Dataset content Block Start

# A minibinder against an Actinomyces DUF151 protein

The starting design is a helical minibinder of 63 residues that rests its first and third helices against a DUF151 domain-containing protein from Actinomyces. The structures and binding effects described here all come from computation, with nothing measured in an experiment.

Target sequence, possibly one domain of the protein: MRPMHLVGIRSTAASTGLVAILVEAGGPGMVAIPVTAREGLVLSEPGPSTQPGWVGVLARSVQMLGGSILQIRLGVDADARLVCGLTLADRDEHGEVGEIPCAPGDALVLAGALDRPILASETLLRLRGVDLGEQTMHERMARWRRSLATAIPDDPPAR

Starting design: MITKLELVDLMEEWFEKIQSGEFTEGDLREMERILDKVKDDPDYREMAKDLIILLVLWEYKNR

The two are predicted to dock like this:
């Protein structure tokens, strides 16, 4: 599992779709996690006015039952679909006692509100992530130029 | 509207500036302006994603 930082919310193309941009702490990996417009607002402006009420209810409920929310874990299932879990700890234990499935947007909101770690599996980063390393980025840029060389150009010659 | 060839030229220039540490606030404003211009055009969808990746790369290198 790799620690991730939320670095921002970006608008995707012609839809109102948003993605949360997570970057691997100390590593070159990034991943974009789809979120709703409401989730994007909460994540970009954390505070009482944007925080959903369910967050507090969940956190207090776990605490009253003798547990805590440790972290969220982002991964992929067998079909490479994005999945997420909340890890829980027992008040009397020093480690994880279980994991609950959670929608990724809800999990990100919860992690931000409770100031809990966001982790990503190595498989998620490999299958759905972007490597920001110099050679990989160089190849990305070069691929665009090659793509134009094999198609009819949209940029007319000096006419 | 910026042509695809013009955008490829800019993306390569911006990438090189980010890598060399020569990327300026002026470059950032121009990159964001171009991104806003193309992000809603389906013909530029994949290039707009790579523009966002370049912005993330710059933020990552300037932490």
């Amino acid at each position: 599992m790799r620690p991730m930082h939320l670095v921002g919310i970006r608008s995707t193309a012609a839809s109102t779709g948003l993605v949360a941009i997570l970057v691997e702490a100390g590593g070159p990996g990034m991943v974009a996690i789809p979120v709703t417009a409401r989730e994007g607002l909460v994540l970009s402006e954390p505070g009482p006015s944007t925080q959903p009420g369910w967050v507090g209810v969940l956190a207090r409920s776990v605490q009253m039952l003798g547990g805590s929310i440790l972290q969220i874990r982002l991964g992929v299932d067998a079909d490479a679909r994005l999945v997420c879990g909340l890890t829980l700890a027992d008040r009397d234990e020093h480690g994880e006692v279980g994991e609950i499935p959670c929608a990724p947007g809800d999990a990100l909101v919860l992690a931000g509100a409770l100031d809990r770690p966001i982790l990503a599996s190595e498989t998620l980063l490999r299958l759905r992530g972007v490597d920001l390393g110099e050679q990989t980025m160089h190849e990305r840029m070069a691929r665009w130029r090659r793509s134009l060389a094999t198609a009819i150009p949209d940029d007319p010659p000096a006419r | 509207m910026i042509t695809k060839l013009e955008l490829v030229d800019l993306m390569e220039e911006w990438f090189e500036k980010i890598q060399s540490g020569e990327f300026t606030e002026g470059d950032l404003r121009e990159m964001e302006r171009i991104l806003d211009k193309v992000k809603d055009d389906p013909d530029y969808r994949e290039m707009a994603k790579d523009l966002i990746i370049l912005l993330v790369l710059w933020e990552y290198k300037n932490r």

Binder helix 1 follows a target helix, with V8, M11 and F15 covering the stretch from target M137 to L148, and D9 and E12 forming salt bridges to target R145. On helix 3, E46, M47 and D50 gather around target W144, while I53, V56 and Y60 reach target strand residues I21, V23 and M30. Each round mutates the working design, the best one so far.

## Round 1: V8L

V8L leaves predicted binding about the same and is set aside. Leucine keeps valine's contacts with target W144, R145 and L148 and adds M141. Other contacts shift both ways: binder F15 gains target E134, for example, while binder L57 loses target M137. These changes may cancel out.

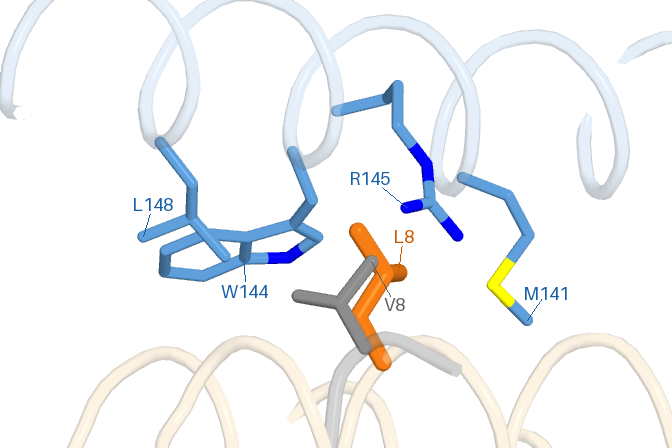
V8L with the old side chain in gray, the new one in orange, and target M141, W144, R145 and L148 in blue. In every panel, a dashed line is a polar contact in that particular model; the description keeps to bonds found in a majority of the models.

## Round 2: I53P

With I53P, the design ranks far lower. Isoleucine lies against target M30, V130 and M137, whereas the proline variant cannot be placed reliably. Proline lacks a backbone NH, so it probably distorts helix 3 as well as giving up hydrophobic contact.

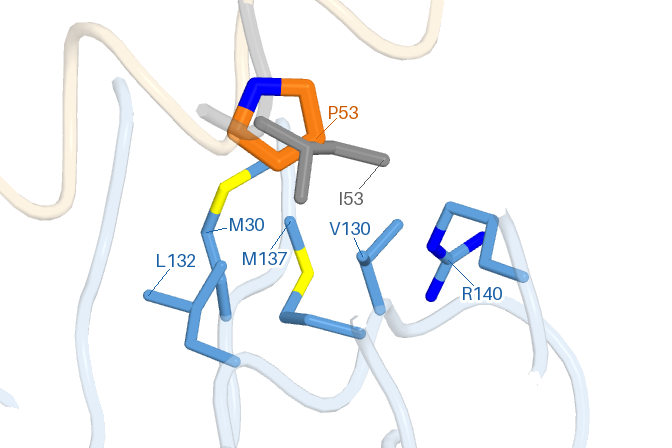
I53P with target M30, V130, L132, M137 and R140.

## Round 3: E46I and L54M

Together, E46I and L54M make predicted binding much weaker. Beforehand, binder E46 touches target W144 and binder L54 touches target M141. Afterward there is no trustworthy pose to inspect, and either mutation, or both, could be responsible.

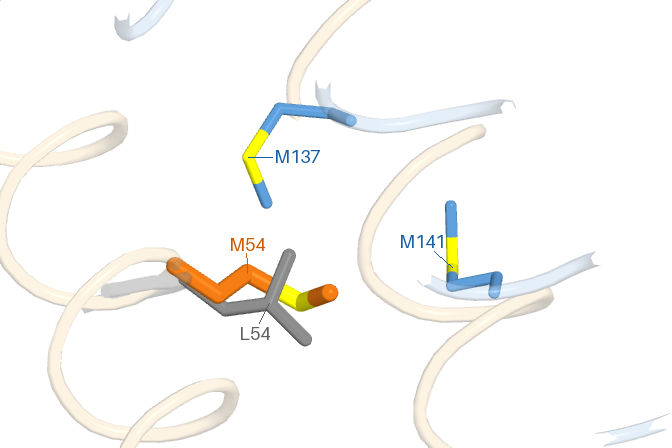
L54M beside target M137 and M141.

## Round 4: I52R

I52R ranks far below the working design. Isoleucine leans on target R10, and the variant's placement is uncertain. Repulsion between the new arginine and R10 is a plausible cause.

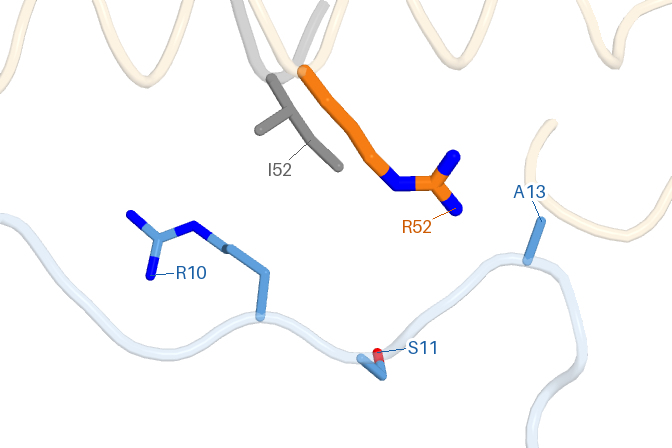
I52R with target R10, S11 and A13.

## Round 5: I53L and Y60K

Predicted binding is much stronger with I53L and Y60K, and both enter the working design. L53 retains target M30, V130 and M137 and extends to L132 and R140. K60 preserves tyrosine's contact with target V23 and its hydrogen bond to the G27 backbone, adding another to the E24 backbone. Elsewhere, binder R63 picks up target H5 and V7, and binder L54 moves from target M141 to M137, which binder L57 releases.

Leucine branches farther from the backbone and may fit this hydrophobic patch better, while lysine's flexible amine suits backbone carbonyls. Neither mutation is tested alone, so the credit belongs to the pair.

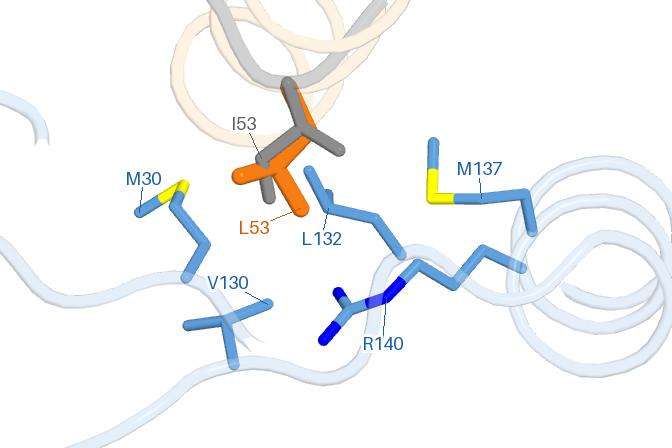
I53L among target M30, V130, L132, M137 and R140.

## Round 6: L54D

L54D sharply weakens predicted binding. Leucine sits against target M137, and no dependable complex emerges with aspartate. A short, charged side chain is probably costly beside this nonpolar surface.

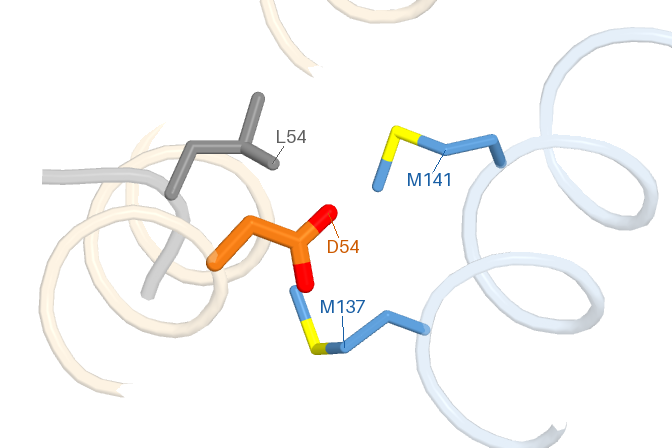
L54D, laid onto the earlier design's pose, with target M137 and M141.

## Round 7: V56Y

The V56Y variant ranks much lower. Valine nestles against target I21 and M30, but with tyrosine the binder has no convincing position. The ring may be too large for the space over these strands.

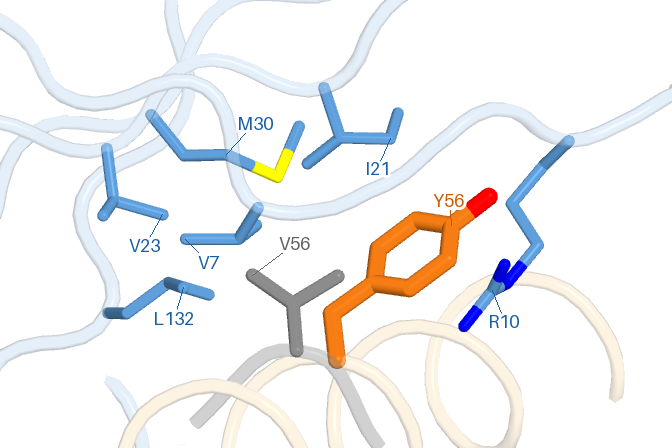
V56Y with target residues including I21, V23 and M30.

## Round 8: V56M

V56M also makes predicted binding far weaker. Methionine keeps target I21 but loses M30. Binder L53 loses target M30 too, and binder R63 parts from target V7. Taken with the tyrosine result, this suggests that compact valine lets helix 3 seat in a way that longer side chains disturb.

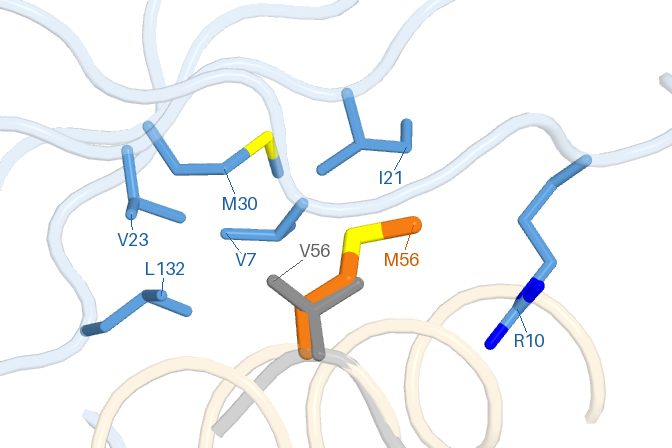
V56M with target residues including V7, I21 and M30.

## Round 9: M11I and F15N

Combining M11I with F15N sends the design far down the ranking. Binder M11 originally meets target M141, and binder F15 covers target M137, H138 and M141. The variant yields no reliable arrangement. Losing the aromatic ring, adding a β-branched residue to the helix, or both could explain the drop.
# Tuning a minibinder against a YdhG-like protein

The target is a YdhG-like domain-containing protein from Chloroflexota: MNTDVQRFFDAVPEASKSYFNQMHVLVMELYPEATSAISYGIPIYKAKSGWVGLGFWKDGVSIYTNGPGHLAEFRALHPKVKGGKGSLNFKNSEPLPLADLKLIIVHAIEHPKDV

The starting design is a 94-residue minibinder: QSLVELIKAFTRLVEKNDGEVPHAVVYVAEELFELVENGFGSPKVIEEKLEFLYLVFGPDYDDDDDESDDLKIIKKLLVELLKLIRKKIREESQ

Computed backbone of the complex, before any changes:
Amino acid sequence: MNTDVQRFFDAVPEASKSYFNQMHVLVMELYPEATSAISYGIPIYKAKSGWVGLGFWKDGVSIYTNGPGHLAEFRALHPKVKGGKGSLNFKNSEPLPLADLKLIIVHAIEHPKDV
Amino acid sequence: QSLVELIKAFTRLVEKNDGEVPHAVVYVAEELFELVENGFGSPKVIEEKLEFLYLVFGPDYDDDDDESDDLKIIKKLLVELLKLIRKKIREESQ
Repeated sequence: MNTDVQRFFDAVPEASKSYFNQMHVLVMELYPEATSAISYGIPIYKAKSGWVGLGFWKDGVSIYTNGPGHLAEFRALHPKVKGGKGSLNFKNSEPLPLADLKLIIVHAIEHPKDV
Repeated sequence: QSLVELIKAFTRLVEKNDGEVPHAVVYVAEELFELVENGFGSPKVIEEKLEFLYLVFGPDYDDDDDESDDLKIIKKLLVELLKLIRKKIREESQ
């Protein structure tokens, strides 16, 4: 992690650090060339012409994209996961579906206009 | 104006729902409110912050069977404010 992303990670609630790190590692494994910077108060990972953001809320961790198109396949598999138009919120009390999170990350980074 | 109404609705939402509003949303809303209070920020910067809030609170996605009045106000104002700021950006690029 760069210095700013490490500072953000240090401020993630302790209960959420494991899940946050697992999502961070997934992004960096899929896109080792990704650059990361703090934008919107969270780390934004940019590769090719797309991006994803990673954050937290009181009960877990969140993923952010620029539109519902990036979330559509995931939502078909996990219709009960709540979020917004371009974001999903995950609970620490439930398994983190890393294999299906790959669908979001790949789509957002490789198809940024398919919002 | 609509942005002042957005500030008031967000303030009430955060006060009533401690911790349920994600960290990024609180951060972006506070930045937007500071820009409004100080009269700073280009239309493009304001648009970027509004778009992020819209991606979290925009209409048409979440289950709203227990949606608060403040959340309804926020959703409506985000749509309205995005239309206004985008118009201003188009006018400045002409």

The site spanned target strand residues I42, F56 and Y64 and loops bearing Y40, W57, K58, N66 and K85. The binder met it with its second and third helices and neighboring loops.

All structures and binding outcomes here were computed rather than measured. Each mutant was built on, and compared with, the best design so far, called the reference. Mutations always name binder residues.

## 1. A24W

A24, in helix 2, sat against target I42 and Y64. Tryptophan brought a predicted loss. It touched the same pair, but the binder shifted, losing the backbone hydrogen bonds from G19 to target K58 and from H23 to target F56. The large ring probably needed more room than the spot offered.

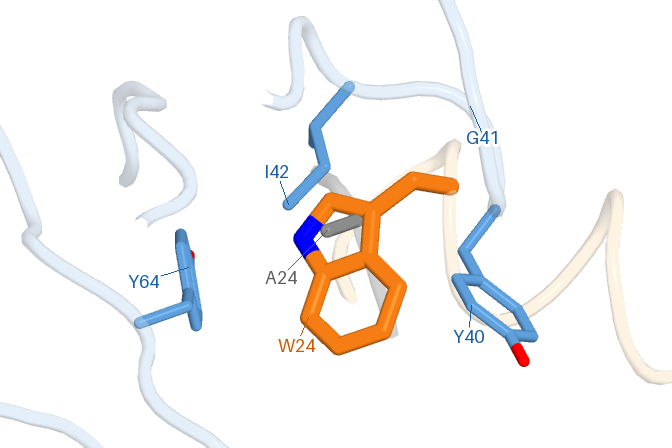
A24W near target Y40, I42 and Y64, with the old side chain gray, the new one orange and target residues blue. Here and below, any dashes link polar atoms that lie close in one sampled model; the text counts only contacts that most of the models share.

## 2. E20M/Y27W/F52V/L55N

Dataset content Block End

§ Work task
Filter the records down to the lines that contain the string "QSLVELIKAFTRLVEKNDGEVPHAVVYVAEELFELVENGFGSPKVIEEKLEFLYLVFGPDYDDDDDESDDLKIIKKLLVELLKLIRKKIREESQ", and copy those lines.

§ Answer below
The starting design is a 94-residue minibinder: QSLVELIKAFTRLVEKNDGEVPHAVVYVAEELFELVENGFGSPKVIEEKLEFLYLVFGPDYDDDDDESDDLKIIKKLLVELLKLIRKKIREESQ
Amino acid sequence: QSLVELIKAFTRLVEKNDGEVPHAVVYVAEELFELVENGFGSPKVIEEKLEFLYLVFGPDYDDDDDESDDLKIIKKLLVELLKLIRKKIREESQ
Repeated sequence: QSLVELIKAFTRLVEKNDGEVPHAVVYVAEELFELVENGFGSPKVIEEKLEFLYLVFGPDYDDDDDESDDLKIIKKLLVELLKLIRKKIREESQ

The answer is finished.